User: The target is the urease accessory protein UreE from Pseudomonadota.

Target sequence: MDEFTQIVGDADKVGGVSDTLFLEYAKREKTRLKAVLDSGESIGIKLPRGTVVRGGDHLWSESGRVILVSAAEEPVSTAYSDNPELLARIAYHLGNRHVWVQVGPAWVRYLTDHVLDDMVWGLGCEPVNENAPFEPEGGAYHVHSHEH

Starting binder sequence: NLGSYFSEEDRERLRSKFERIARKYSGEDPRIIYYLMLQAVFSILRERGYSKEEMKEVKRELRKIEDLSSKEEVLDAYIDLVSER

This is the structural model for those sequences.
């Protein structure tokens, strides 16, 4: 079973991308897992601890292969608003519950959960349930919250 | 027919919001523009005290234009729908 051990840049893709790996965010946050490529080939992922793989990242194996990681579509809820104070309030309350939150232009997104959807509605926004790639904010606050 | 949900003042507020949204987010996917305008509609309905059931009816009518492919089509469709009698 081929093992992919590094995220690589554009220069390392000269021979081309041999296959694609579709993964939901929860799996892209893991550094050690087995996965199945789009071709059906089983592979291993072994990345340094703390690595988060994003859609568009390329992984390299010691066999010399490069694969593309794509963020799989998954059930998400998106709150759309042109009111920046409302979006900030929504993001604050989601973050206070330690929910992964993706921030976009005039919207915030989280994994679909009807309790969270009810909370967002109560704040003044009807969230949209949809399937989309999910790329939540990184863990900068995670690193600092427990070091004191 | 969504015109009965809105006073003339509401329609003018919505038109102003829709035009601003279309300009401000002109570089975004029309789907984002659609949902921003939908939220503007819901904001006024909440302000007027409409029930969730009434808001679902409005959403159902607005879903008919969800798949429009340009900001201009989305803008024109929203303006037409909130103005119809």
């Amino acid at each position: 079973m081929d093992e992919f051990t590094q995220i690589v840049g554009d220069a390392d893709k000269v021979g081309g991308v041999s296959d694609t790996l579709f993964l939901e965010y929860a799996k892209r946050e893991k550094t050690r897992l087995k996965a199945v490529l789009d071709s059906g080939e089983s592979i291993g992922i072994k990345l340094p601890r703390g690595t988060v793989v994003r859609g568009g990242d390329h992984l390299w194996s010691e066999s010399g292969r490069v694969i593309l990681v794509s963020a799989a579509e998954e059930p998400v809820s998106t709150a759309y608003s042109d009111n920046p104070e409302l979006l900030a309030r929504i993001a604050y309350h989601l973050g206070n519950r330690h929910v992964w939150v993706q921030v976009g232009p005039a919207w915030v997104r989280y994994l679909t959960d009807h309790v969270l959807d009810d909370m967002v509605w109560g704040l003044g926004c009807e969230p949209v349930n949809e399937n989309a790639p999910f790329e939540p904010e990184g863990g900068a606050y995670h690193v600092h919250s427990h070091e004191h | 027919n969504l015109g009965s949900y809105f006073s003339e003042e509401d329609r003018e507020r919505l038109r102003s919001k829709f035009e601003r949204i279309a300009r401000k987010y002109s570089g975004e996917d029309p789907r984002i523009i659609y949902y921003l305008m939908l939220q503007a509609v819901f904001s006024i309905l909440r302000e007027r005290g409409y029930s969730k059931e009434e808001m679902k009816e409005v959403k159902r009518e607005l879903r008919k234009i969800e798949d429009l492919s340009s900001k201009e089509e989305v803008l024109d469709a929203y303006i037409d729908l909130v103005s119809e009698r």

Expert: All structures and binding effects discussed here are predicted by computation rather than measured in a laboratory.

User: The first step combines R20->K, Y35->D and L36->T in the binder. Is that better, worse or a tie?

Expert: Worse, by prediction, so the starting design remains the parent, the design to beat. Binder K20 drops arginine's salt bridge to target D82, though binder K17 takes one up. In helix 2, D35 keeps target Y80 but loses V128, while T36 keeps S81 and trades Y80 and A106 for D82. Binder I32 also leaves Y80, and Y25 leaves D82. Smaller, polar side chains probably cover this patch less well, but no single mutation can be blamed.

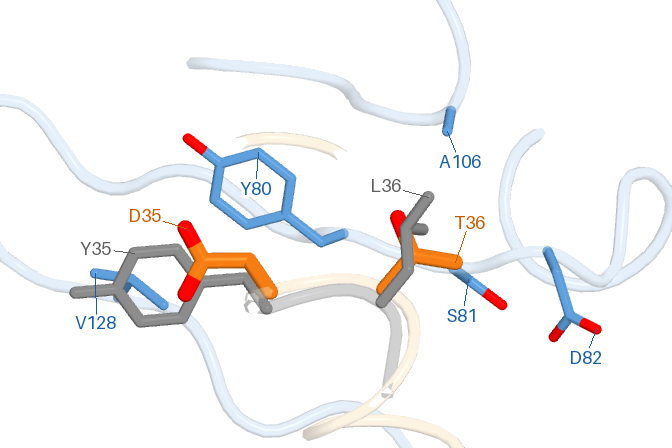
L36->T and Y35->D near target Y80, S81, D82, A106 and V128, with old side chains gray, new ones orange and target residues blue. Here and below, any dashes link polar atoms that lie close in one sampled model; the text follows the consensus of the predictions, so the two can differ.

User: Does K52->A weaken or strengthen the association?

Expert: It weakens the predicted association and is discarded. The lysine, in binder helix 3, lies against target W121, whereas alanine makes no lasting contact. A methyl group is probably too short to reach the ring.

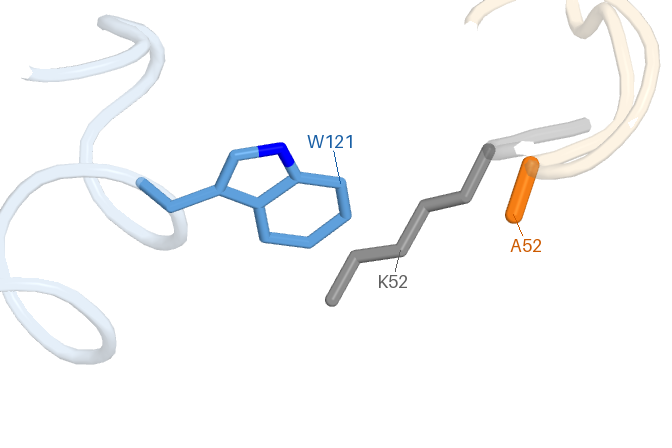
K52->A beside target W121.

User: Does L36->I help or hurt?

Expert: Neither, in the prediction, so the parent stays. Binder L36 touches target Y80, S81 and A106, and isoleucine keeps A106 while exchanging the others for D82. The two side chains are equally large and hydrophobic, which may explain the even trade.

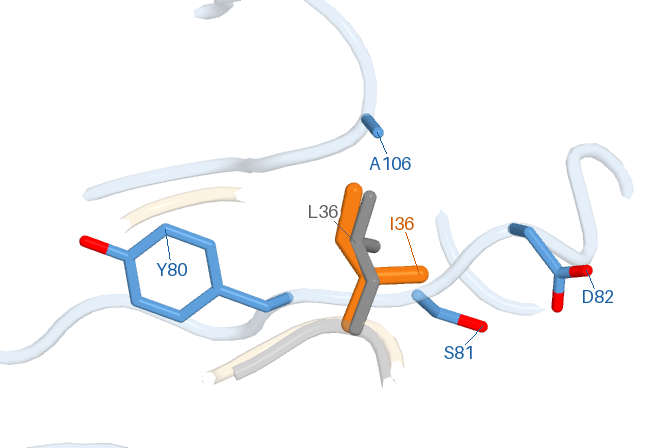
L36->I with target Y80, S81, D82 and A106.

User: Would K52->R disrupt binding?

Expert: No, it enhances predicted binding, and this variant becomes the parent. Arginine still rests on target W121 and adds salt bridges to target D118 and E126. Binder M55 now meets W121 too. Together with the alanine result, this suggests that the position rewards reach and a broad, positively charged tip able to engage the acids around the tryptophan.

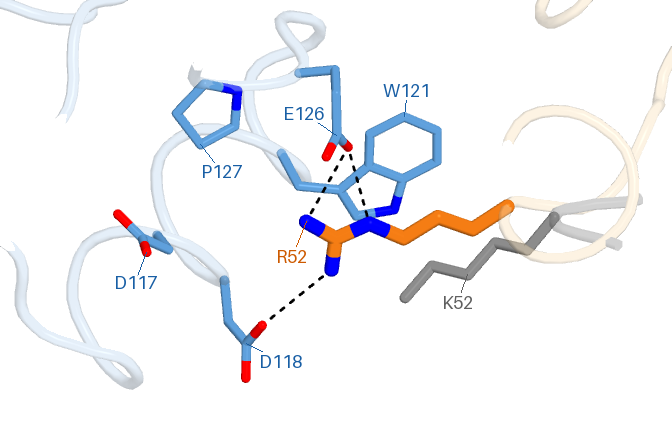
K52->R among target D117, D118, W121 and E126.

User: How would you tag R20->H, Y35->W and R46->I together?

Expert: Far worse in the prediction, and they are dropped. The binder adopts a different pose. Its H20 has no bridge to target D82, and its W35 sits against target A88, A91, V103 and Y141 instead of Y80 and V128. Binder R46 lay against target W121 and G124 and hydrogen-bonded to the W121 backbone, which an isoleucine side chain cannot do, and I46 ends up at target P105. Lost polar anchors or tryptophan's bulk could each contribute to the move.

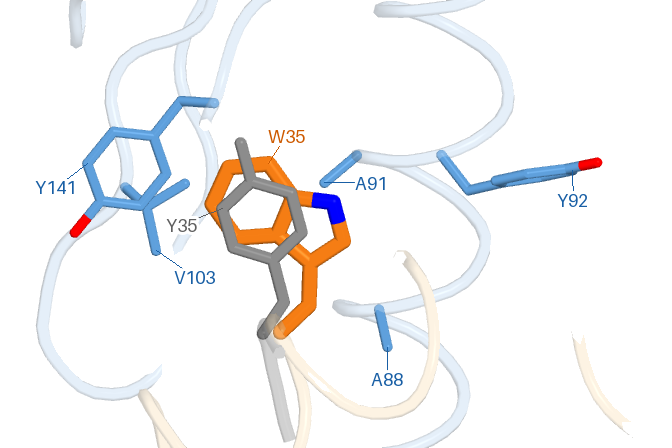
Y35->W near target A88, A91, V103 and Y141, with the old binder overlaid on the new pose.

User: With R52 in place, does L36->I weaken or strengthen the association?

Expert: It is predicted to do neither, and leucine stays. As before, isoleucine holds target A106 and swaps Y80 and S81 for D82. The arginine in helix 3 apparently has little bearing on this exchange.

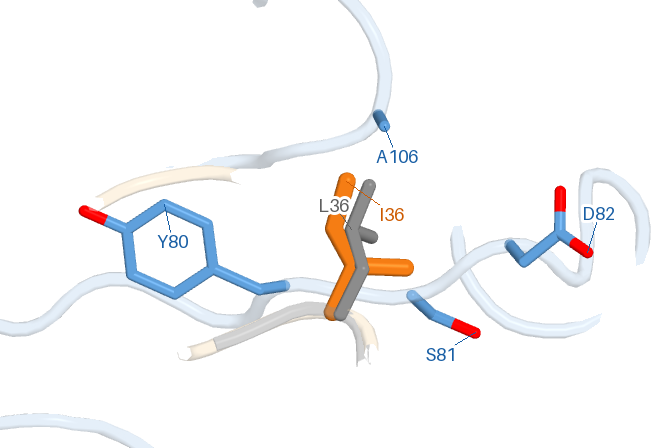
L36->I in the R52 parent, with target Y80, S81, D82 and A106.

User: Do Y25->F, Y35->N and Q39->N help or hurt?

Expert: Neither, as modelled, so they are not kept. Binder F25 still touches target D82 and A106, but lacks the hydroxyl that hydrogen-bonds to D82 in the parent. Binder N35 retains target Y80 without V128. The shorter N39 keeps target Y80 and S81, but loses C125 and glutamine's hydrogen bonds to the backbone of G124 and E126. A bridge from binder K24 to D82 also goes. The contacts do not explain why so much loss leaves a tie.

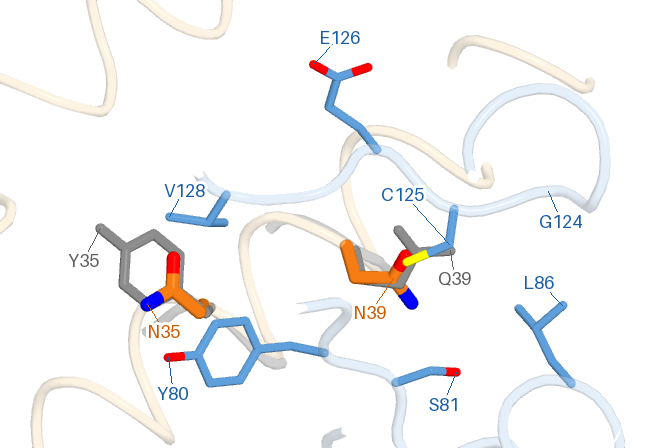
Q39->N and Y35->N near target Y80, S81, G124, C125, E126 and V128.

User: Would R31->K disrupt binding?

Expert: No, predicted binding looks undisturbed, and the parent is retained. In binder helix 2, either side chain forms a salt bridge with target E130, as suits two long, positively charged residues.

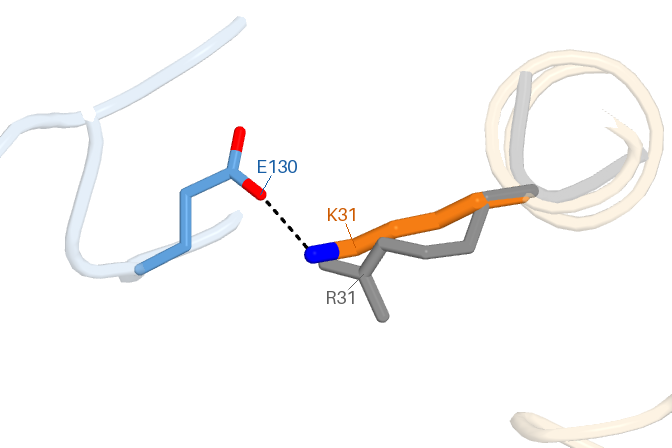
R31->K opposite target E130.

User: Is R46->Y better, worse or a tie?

++++++++++++++++++++

> _Problem details_: Please return every line in the data that includes the string "disrupt".

> _Reply to the task_:
User: Would K52->R disrupt binding?
User: Would R31->K disrupt binding?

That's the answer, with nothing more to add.